6. La chapelle : une nef tournée vers la lumière
C’est le cœur du lieu, son joyau. Une nef en bois clair, coiffée d’une voûte en châtaignier. La lumière entre doucement par un bandeau vitré qui ceint la base du toit et baigne l’espace à toute heure du jour. Le chœur, vitré, s’ouvre sur la nature. Le Christ en croix se détache des arbres. L’autel, ovale, en bois blond lui aussi, semble en dialogue avec le paysage. Ici, tout est pensé pour laisser place à la présence. La nuit, le monastère devient veilleuse : les boiseries s’éclairent en douceur, comme une lampe de paix dans la ville endormie.
7. Vivre le monde sans s’y perdre
La vie monastique est discrète mais rythmée. Les chambres s’ouvrent sur la rivière, les couloirs deviennent des lieux de lecture, les jardins respirent la paix. L’oratoire du XIXème siècle, le séchoir transformé en bibliothèque, les salons reconvertis en salles de chapitre… chaque pierre a retrouvé sa vocation d’accueil. L’hôtellerie permet aux visiteurs de vivre une pause, un temps de silence, un retour à soi.
8. Une communauté en chemin
Elles sont aujourd’hui six, peut-être davantage demain. Leurs visages sont simples, leurs voix douces. Elles prient, travaillent, accueillent. Leur mission n’est pas de faire du bruit, mais de tenir vivante une flamme. Dans le silence du moulin, les Clarisses font entendre une autre présence. Celle de la lenteur, de l’attention, de la lumière intérieure.

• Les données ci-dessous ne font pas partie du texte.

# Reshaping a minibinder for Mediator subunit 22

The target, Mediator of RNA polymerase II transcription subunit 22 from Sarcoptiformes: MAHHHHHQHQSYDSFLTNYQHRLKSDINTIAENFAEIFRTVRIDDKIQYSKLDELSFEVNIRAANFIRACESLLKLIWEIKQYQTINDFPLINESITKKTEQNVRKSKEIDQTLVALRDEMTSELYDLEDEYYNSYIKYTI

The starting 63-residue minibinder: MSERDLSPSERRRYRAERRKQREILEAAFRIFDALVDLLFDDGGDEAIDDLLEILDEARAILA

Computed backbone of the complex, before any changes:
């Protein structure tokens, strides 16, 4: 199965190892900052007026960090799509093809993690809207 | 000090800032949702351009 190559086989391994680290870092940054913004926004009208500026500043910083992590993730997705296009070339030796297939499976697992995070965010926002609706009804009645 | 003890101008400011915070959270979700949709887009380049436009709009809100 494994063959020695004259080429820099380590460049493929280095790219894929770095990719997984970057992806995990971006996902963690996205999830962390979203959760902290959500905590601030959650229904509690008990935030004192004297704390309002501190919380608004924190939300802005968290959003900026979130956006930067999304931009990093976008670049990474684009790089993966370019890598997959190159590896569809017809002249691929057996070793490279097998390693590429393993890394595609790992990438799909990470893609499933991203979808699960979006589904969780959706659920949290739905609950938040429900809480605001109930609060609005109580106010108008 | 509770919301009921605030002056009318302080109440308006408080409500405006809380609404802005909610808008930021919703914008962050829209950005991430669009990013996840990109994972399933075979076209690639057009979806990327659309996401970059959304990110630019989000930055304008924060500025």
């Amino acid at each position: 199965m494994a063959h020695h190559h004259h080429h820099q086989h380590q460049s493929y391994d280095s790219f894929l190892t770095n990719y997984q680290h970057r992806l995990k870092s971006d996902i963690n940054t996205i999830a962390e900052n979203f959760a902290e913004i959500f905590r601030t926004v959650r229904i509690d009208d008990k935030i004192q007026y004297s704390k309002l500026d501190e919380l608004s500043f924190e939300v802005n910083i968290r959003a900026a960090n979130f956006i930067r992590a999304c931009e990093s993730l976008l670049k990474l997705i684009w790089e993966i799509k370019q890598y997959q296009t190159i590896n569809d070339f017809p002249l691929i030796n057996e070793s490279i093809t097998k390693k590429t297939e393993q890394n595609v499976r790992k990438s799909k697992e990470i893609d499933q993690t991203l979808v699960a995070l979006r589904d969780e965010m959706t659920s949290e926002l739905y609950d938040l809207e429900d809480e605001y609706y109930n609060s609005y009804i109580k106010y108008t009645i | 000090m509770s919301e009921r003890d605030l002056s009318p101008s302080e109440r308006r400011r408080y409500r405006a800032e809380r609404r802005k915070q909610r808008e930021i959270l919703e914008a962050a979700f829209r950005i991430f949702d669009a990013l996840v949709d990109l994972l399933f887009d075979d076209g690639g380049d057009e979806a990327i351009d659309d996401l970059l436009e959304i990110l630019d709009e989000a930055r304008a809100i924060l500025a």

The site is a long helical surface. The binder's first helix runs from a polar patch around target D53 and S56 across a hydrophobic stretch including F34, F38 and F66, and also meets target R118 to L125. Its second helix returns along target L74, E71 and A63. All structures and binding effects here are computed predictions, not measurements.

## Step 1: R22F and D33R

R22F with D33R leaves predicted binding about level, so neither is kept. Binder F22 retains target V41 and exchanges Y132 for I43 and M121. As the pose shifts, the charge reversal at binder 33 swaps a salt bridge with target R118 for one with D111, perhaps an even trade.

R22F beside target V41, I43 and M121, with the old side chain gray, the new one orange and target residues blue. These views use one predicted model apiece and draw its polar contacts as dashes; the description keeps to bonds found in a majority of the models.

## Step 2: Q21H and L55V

9. Un lieu ouvert, un souffle offert
Les Journées du Patrimoine sont une chance : entrer dans un lieu habité, le visiter sans le profaner. Ici, tout est pensé pour la paix. La porterie accueille, les parloirs relient, la chapelle respire. En quittant cette page, emportez peut-être avec vous plus qu’un souvenir : un silence, une inspiration, un appel à regarder le monde autrement.